Original flag raising (Lowery)
<------------- Flag exchange (Campbell) ------------>
The photographer with the second platoon was Joe Rosenthal, his staged photo is the infamous one at the top of the post. This historic photograph was posed, and by the time it was sent around the world, many of the men involved were already dead. Those who survived were shipped home for some useful flag waving and morale boosting and, as seems to be the case with heroes of war, treated ultimately appallingly.
The war back home wasn’t going too well. Support for the war was almost nil, as was the money needed to continue it (sound familiar?).

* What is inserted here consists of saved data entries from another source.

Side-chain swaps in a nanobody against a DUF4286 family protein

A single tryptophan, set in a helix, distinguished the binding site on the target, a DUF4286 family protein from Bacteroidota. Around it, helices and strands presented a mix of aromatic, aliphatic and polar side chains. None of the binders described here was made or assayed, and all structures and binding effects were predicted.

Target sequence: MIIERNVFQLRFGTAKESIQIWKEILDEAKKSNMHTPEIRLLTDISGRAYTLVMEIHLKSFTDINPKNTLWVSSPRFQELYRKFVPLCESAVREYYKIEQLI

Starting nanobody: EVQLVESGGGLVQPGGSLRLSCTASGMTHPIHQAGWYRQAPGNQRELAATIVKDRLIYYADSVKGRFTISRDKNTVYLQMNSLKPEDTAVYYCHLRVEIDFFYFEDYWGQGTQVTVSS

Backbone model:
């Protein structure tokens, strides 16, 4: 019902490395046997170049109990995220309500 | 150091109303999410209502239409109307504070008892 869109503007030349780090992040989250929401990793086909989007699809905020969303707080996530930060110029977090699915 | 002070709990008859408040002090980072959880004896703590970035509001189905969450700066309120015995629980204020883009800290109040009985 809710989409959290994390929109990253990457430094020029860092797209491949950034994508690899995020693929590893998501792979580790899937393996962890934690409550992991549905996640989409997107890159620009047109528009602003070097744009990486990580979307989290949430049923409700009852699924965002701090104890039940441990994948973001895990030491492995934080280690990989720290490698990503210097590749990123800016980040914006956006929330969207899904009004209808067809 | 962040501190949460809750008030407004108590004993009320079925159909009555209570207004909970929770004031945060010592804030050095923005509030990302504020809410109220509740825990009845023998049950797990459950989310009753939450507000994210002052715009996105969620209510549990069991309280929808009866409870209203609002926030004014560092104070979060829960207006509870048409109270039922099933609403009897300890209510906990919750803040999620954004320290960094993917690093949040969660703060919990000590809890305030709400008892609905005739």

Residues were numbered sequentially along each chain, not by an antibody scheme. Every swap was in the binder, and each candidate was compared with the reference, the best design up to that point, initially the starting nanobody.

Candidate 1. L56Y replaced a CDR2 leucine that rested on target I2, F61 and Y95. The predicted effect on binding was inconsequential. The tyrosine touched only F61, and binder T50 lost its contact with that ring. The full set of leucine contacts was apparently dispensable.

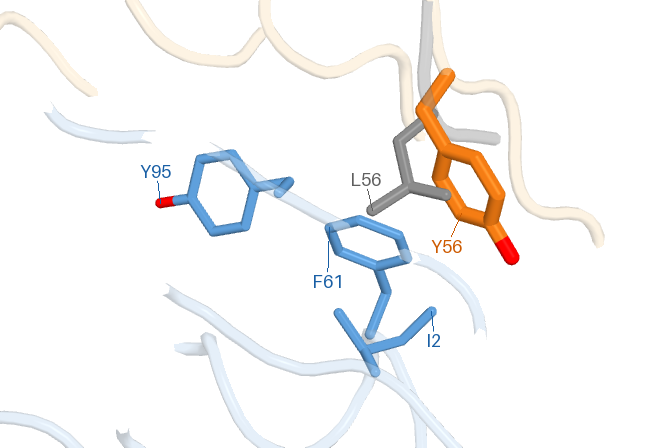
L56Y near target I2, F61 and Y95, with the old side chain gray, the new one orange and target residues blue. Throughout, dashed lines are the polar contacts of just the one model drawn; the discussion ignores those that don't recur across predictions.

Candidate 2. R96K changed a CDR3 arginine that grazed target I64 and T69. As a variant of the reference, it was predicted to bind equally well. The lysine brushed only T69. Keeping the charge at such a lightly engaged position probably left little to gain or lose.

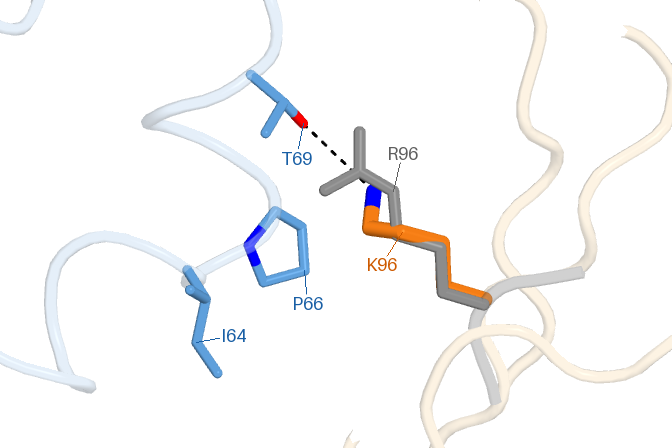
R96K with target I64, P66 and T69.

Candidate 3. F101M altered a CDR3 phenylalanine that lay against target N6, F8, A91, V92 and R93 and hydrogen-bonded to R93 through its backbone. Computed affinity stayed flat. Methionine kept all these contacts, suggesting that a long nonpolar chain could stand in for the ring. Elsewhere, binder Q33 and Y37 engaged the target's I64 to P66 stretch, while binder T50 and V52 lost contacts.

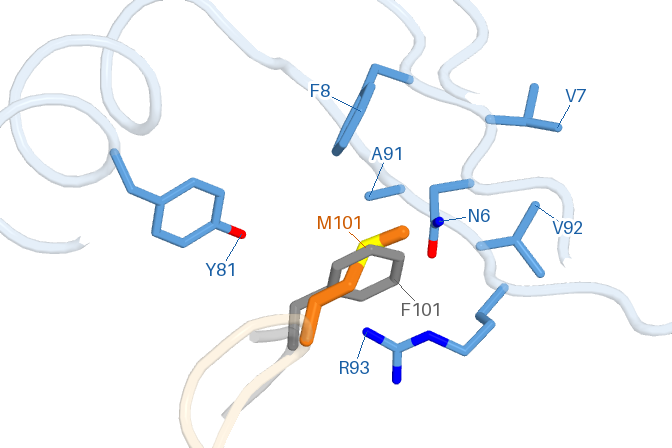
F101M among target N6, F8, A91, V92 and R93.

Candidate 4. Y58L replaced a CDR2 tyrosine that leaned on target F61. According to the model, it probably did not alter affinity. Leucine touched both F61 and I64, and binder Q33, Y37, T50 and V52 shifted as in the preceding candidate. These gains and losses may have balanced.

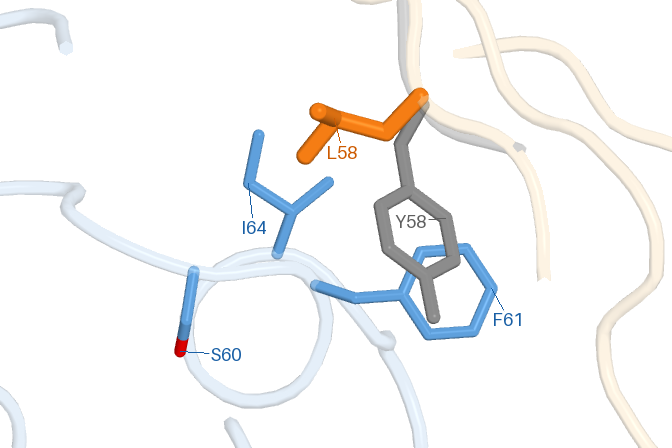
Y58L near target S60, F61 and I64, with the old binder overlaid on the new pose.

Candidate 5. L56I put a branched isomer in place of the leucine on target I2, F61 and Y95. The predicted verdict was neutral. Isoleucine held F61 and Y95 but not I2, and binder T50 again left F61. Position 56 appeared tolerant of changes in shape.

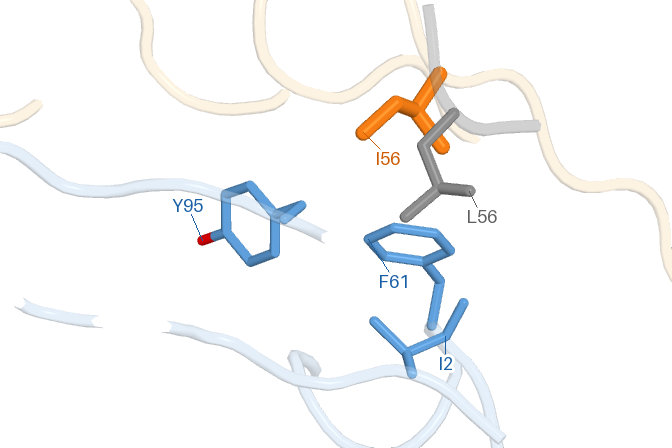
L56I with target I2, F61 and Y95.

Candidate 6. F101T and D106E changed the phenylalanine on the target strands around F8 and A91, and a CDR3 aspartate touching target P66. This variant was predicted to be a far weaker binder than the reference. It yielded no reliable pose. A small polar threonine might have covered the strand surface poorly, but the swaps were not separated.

When Rosenthal’s staged photo was sent back to the states, it graced every front page and magazine cover. Editors of US Camera Magazine said, "In that moment, Rosenthal's camera recorded the soul of a nation." Except that it had recorded a lie.
The powers that be saw this as a fantastic opportunity to use the three surviving soldiers in a propaganda tour to raise money for war bonds. None felt much like a hero, and all regarded the flag-raising incident, which had made them famous, as little more than a farce.
Back home, the three survivors were expected to reproduce the scene again and again in increasingly ludicrous ways, all in a drive to sell war bonds and prevent a US retreat from the Pacific region.
It would almost suggest that the packaging of a war is half the battle. And that is the point of this post. Propaganda and packaging, sometimes subtle, sometimes so obvious you think they have to be kidding.
Look familiar? I realize this photo wasn't staged, but it has certainly been used enough to stir up American emotions. Funny, the people who have used this photo are the same people who now have nothing but contempt for these men.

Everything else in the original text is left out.